▽
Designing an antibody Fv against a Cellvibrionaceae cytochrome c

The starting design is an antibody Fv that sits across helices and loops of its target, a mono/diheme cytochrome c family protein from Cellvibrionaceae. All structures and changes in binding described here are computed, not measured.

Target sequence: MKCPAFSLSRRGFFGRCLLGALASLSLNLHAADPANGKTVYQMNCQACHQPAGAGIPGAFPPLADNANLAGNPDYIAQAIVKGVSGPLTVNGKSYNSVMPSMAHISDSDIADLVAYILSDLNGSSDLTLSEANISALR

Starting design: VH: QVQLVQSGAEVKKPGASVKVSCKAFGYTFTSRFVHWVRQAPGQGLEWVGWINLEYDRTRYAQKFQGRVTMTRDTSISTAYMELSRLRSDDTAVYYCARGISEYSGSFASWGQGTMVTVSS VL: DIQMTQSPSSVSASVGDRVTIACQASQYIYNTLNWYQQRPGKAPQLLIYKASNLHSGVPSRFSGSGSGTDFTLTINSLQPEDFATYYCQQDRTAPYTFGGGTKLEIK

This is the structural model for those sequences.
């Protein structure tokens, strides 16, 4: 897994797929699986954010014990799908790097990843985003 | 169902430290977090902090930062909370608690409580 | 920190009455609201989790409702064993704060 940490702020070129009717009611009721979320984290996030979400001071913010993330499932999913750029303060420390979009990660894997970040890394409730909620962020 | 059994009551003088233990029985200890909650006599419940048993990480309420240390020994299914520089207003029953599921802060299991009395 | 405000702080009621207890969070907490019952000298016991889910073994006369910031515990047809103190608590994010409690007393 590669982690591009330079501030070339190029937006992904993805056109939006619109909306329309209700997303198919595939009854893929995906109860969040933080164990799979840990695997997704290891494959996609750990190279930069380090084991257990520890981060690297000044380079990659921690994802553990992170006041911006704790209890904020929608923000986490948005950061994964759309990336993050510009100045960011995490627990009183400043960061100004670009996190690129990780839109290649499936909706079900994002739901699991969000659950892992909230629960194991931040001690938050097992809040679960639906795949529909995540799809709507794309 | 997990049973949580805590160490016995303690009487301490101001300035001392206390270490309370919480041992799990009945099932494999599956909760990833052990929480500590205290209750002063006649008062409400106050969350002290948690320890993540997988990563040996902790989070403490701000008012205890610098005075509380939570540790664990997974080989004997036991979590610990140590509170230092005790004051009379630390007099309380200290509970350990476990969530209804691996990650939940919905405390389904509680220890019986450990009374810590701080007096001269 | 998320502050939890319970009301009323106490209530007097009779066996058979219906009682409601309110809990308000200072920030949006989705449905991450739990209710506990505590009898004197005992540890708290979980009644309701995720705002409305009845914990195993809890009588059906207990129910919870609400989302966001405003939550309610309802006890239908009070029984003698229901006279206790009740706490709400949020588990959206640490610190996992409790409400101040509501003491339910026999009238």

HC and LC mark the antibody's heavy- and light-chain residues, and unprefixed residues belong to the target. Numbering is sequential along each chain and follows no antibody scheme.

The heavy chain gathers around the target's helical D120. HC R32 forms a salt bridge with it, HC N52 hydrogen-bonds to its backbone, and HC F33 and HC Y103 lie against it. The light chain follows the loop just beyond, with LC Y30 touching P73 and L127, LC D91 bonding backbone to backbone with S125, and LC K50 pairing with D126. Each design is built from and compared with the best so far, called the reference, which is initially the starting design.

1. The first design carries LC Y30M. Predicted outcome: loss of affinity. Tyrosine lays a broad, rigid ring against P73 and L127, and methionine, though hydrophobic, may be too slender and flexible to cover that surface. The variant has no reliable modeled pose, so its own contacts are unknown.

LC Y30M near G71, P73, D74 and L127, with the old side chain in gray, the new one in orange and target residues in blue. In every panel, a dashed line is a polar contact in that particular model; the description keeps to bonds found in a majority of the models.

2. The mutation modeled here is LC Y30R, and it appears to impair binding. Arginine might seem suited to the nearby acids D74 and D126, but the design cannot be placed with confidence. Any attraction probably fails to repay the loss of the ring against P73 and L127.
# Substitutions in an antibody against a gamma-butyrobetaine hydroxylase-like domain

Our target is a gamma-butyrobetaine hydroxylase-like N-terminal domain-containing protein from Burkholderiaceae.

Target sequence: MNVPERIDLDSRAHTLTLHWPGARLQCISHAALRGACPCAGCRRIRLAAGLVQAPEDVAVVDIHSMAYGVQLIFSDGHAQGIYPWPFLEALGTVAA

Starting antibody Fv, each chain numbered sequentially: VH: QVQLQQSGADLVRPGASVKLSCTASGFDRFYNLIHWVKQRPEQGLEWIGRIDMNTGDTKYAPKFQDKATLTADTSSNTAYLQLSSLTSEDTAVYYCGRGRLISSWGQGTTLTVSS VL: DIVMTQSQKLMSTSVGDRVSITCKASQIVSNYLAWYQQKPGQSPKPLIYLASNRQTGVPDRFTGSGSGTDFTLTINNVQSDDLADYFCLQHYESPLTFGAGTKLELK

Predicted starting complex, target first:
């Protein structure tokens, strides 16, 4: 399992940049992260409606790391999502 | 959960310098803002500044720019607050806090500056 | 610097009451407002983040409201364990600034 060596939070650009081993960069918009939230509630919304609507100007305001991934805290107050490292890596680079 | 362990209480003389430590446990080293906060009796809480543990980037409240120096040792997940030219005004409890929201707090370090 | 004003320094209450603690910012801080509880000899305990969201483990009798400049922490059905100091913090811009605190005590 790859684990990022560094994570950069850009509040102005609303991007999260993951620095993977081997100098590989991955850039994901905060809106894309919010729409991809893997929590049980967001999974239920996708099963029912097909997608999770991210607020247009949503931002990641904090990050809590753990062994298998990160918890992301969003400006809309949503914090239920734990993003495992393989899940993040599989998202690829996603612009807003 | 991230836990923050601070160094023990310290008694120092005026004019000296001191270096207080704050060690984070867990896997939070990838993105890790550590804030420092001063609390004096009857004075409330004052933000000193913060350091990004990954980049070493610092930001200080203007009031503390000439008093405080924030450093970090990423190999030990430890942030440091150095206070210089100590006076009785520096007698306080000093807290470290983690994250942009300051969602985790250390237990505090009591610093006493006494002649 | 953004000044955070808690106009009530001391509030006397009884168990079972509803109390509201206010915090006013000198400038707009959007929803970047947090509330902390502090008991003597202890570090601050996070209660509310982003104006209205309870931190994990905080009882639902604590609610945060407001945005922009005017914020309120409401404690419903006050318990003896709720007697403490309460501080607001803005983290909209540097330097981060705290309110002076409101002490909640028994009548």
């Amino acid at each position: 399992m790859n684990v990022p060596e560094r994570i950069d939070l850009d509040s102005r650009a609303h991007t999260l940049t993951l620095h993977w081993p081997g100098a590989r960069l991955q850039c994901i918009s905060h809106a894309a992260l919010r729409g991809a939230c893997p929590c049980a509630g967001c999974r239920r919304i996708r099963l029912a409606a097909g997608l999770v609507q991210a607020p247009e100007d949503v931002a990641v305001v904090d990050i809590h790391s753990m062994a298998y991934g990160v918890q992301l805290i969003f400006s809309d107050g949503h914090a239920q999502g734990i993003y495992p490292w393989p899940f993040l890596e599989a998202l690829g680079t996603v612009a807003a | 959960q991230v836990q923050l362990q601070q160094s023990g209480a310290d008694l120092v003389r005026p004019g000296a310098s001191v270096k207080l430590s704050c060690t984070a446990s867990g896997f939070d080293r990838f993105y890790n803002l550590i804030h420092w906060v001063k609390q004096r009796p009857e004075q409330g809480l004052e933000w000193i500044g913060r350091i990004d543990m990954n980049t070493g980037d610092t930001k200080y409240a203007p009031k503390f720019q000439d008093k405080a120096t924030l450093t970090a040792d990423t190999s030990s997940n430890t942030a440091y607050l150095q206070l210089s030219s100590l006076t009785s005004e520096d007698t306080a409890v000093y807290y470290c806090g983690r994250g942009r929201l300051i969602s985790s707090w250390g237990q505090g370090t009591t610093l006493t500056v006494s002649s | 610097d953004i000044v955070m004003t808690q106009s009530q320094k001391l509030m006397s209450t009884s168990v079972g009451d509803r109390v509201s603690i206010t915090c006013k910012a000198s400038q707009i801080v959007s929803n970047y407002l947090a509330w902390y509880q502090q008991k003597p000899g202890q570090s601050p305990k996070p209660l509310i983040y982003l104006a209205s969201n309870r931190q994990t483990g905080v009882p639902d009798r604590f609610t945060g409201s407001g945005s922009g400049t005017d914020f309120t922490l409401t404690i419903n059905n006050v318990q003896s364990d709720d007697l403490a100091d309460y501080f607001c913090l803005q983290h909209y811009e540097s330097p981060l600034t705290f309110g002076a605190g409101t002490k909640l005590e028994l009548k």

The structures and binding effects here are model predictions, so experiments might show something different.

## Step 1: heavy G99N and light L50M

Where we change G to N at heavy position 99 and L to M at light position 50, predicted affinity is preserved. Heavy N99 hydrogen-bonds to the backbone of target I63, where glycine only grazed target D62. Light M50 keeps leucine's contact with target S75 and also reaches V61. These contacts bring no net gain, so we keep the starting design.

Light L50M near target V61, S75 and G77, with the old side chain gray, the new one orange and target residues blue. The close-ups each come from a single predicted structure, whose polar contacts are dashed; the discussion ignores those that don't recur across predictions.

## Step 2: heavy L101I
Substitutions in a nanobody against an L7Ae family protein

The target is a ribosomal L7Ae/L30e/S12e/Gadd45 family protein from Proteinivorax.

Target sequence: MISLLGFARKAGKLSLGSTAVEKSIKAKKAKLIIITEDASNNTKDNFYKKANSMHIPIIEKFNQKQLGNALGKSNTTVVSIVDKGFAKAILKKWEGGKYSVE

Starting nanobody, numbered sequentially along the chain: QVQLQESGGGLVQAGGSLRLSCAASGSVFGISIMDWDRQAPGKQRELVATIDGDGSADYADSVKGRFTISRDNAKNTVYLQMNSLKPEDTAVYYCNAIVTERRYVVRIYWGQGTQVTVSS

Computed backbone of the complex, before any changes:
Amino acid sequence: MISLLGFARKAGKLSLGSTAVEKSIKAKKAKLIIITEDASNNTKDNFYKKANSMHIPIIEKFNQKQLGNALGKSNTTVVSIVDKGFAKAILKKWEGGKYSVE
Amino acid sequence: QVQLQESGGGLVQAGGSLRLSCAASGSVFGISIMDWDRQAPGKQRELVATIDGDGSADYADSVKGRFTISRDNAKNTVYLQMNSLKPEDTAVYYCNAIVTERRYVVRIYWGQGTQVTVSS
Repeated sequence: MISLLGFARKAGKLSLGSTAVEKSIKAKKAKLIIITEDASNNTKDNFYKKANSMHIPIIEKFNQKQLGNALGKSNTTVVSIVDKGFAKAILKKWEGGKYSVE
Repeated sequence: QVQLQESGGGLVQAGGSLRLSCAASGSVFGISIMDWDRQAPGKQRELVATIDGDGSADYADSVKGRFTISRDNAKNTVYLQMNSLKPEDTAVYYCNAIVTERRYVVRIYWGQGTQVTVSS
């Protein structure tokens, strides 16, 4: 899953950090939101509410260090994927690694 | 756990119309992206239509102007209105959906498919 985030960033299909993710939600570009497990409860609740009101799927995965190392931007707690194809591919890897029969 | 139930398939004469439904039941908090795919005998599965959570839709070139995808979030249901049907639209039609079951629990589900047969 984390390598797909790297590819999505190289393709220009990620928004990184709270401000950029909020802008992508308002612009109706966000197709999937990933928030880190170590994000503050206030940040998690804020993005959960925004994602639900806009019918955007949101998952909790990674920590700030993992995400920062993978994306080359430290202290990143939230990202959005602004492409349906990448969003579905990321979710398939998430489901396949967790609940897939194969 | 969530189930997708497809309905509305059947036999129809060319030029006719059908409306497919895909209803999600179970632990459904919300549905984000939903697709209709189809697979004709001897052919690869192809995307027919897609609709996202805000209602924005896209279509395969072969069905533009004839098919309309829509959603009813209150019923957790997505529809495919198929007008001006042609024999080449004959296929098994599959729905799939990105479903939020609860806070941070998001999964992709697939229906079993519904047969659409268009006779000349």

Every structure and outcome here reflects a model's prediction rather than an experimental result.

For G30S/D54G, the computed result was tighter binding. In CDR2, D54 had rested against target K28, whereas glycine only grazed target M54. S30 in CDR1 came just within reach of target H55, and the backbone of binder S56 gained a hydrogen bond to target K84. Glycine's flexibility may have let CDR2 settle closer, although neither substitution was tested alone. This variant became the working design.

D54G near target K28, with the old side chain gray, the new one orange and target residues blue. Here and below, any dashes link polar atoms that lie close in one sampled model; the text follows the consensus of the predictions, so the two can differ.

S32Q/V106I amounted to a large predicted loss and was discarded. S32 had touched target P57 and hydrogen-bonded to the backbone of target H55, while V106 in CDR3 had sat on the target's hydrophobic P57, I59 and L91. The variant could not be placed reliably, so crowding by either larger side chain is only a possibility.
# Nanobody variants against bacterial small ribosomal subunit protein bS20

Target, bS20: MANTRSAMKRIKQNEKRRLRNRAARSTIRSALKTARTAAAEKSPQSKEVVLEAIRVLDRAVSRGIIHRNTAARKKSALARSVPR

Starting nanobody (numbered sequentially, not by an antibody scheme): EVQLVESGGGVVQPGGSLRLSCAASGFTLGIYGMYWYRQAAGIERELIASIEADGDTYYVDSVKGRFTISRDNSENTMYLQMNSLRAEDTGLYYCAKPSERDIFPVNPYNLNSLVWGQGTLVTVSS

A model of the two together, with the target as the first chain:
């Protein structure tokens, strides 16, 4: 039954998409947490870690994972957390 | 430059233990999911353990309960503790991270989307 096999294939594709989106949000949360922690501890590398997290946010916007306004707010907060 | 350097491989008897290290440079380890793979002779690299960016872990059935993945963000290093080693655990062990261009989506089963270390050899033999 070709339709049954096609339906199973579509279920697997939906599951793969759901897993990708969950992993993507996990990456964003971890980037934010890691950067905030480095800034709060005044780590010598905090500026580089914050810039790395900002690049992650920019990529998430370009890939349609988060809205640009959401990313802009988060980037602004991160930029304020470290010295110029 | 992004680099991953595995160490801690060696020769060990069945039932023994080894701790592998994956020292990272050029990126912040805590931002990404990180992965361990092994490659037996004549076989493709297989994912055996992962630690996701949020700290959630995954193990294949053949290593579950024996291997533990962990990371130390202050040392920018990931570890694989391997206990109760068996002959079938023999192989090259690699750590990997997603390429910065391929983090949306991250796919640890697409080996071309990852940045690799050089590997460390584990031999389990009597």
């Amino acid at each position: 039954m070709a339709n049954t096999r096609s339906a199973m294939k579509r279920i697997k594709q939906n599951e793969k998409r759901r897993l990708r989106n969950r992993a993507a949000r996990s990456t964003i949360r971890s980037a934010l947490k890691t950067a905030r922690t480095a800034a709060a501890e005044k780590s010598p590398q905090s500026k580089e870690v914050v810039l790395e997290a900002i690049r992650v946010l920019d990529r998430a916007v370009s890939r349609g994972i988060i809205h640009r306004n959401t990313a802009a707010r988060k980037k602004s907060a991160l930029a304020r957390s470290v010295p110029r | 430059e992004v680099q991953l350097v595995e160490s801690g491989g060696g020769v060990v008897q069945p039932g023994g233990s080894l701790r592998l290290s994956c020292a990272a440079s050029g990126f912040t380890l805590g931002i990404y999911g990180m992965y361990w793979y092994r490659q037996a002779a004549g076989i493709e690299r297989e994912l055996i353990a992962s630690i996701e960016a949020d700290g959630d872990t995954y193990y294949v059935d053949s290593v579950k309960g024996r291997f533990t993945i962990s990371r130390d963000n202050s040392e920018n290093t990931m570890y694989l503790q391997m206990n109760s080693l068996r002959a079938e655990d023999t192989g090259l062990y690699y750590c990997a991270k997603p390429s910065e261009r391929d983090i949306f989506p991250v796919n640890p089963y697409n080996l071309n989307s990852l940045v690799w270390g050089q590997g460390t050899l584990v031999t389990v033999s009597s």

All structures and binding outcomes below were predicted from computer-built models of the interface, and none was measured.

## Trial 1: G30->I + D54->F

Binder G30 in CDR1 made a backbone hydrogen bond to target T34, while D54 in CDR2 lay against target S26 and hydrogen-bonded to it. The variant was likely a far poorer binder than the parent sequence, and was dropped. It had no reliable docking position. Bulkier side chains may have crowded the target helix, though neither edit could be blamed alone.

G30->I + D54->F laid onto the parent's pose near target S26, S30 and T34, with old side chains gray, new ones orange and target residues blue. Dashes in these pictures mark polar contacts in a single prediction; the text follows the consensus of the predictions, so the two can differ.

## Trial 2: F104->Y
△
### Exercise objective
Copy out the listing above, line by line and exactly, from its first line to the line holding "This is the", inclusive.

### Reply to the exercise
Designing an antibody Fv against a Cellvibrionaceae cytochrome c

The starting design is an antibody Fv that sits across helices and loops of its target, a mono/diheme cytochrome c family protein from Cellvibrionaceae. All structures and changes in binding described here are computed, not measured.

Target sequence: MKCPAFSLSRRGFFGRCLLGALASLSLNLHAADPANGKTVYQMNCQACHQPAGAGIPGAFPPLADNANLAGNPDYIAQAIVKGVSGPLTVNGKSYNSVMPSMAHISDSDIADLVAYILSDLNGSSDLTLSEANISALR

Starting design: VH: QVQLVQSGAEVKKPGASVKVSCKAFGYTFTSRFVHWVRQAPGQGLEWVGWINLEYDRTRYAQKFQGRVTMTRDTSISTAYMELSRLRSDDTAVYYCARGISEYSGSFASWGQGTMVTVSS VL: DIQMTQSPSSVSASVGDRVTIACQASQYIYNTLNWYQQRPGKAPQLLIYKASNLHSGVPSRFSGSGSGTDFTLTINSLQPEDFATYYCQQDRTAPYTFGGGTKLEIK

This is the structural model for those sequences.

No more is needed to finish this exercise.